Online Marketing’s Alphabet Soup
Here are some basic definitions of terms and abbreviations used in online marketing:
Search Engine Marketing (SEM): This refers to both Search Engine Optimization and Paid Search efforts to drive traffic to a website through search.
Search Engine Friendly Design (SEFD): SEFD entails steps taken within a site to enhance its programming to yield greater visibility among leading search engines.
Search Engine Optimization (SEO): SEO mostly involves taking actions that are external to your website’s programming that will help lead to higher ranking by Google or other search engines. Examples: creating lots of content for your site or having popular third party sites link to yours.
Pay Per Click (PPC): PPC is a service offered by search engines that allows you to purchase specific words or phrases and have a little advert display when someone searches on that word or phrase. Google’s AdWords is an example of PPC.
Clickthrough Percentage (CTR%): The percentage of the people seeing the little advert who click on it. A higher CTR% brings more visitors to your site, and gets your ad preferential treatment from AdWords and other such systems. All else being equal, higher CTR%’s are better—but sometimes an ad with a lower CTR% brings in more qualified prospects, even though fewer of them are clicking.
Cost Per Click (CPC): How much you pay each time a search engine user clicks on your PPC ad. All else being equal, lower CPC’s are better—but some ads with higher CPC’s bring in better-quality visitors than others with lower CPC’s.
Cost Per Thousand (CPM): The cost per thousand impressions of an ad, implying that you are paying per impression (appearance) of the ad rather than per click. This pricing model is standard for banner and video ads, and is also used often for text ads that are placed on non-search websites.

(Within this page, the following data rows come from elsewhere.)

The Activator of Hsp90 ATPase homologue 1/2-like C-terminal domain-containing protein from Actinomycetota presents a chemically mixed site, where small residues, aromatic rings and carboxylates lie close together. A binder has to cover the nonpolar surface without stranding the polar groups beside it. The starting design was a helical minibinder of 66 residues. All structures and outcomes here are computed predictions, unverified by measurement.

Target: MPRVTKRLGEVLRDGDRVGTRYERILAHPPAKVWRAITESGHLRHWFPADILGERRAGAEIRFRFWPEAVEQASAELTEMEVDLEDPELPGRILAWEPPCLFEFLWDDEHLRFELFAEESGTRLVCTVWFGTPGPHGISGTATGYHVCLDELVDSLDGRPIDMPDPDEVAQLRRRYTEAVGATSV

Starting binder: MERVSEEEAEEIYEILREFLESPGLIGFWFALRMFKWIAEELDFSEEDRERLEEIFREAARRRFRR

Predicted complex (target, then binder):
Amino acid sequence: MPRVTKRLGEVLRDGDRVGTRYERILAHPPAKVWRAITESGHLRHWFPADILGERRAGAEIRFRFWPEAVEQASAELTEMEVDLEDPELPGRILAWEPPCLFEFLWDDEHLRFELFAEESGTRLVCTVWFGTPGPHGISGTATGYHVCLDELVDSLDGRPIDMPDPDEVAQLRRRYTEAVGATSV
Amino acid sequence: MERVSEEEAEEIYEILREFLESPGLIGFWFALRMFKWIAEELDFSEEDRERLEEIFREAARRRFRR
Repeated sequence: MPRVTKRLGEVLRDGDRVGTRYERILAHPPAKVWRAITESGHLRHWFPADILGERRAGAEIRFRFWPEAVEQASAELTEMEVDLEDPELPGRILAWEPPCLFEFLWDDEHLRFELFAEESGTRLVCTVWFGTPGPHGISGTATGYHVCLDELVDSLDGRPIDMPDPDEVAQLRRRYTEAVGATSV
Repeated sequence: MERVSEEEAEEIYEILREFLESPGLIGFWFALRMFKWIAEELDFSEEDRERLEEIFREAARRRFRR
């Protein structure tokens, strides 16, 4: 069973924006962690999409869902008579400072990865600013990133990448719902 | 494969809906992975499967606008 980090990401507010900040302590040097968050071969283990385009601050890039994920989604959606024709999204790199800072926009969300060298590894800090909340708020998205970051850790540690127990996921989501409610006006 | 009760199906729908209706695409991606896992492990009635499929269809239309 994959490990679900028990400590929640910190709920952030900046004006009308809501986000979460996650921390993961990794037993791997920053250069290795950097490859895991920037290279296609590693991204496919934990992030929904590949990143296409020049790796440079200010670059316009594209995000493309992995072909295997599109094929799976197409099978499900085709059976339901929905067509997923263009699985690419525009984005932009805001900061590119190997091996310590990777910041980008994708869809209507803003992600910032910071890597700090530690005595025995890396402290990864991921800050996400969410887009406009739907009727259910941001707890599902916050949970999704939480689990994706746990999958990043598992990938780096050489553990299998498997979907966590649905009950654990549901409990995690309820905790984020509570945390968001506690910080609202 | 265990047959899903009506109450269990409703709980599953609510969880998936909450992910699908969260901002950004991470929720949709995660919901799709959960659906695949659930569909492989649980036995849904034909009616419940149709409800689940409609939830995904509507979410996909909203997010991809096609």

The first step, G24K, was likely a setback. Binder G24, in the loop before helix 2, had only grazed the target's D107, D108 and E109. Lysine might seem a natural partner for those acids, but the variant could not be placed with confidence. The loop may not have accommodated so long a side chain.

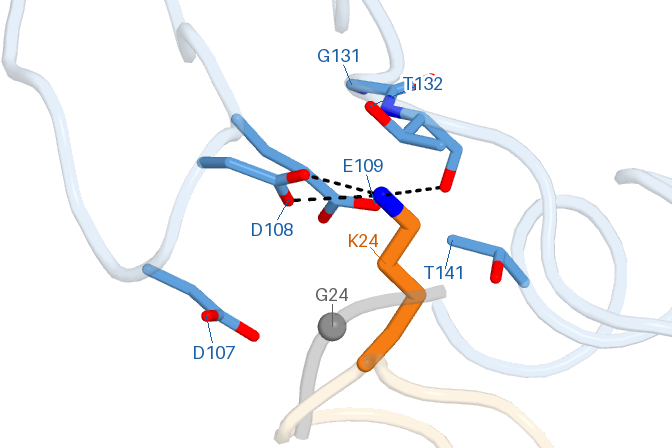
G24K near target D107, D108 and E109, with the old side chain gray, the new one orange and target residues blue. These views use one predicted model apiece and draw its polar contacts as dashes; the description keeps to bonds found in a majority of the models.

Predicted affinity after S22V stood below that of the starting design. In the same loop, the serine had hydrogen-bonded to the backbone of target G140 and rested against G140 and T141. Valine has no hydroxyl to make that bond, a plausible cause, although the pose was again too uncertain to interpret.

Cost Per View, Cost Per Visit (CPV): These somewhat less common terms confusingly share the same abbreviation. They most often describe the price per impression of pop-up and pop-under ads, which can be considered both “views” and “visits” (though rather involuntary visits!)
Leaderboard: A banner ad that runs the width of a page, and that often (but not always) appears at the page’s top.

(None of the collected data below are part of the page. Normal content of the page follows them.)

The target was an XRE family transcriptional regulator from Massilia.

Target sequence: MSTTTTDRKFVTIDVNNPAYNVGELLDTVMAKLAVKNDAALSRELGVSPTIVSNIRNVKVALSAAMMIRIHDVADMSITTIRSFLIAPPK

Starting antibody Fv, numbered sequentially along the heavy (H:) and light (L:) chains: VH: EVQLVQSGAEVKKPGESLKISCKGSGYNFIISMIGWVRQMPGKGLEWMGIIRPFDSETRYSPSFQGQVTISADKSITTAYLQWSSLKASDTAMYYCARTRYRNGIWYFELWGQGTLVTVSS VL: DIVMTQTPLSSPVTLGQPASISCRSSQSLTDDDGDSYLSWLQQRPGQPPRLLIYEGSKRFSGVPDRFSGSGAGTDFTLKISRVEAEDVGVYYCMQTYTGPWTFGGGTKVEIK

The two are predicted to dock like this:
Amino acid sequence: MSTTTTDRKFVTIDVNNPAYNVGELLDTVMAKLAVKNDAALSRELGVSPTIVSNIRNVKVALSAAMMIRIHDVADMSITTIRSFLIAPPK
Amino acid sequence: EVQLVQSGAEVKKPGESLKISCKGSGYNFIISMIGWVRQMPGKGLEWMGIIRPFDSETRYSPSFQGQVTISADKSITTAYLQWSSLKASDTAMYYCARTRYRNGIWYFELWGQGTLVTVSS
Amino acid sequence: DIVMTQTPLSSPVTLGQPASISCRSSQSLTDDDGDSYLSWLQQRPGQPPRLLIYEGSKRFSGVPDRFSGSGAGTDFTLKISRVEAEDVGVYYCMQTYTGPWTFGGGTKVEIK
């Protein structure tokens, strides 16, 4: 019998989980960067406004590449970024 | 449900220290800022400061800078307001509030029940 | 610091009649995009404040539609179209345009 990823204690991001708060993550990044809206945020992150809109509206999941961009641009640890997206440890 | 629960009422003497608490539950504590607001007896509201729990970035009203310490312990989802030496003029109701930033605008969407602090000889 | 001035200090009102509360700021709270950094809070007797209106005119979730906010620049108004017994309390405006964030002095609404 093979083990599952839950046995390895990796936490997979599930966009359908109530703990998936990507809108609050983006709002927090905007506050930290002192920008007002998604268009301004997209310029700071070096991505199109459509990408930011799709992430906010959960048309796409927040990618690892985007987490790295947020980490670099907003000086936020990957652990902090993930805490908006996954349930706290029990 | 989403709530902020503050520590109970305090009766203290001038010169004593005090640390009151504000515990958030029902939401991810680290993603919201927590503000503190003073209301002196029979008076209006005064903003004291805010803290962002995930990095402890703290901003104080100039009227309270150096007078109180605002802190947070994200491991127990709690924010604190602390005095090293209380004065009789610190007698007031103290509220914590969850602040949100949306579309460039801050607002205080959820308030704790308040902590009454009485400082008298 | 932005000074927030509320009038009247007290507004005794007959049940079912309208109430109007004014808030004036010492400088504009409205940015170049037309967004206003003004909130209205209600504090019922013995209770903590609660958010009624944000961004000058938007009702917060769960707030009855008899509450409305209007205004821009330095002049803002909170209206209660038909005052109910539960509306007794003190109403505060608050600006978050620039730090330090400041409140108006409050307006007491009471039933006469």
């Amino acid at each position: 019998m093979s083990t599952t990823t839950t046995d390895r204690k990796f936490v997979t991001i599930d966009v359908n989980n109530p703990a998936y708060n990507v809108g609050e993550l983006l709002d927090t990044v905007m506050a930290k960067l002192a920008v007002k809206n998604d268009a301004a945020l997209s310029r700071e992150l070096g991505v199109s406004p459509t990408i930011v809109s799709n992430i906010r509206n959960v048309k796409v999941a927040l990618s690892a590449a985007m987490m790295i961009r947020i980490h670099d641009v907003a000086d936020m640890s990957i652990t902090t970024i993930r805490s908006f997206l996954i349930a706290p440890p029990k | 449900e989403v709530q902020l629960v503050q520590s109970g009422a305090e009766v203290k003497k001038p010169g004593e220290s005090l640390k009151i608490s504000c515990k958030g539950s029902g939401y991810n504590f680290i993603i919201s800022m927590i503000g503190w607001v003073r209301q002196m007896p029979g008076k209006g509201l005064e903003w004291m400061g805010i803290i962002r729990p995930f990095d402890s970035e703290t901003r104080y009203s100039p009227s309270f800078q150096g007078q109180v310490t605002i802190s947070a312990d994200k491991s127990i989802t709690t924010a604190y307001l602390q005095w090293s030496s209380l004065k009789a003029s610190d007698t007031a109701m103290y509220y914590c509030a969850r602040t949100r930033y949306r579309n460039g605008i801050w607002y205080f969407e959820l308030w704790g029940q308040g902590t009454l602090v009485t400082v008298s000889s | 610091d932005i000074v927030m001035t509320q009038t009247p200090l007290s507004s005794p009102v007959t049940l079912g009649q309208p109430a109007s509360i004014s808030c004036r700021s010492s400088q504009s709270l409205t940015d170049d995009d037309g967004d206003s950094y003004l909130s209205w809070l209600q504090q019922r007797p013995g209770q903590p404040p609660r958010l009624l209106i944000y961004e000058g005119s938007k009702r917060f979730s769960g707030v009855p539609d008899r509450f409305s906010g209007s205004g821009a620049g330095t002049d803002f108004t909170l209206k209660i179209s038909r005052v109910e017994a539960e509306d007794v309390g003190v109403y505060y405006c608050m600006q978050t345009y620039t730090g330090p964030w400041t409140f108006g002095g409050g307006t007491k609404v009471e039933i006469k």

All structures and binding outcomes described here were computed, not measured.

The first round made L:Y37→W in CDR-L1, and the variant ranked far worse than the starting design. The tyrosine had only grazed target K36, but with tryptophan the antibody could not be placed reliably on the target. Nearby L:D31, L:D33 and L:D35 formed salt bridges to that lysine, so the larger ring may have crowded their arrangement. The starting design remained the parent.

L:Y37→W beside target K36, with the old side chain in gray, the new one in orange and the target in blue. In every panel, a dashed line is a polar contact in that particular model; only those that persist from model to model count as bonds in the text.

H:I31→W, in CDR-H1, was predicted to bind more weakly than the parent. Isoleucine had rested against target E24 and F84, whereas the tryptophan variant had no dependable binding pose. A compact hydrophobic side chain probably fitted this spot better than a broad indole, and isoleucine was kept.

Skyscraper: The vertical counterpart of a horizontal banner ad, it’s much taller than it is wide.
Interstitial page: A page (with, in this context, an ad) that loads before some expected piece of content. The ad is usually quite large, and often in video format. There is typically a very small “Skip” or “Proceed to [content source]” link in a corner.
In-text: A pop-up advertising bubble that appears when the user mouses over a word in a page’s text. The word usually has a double underline under it. One challenge involved in creating effective in-text advertising is to find words that genuinely correlate with user interest.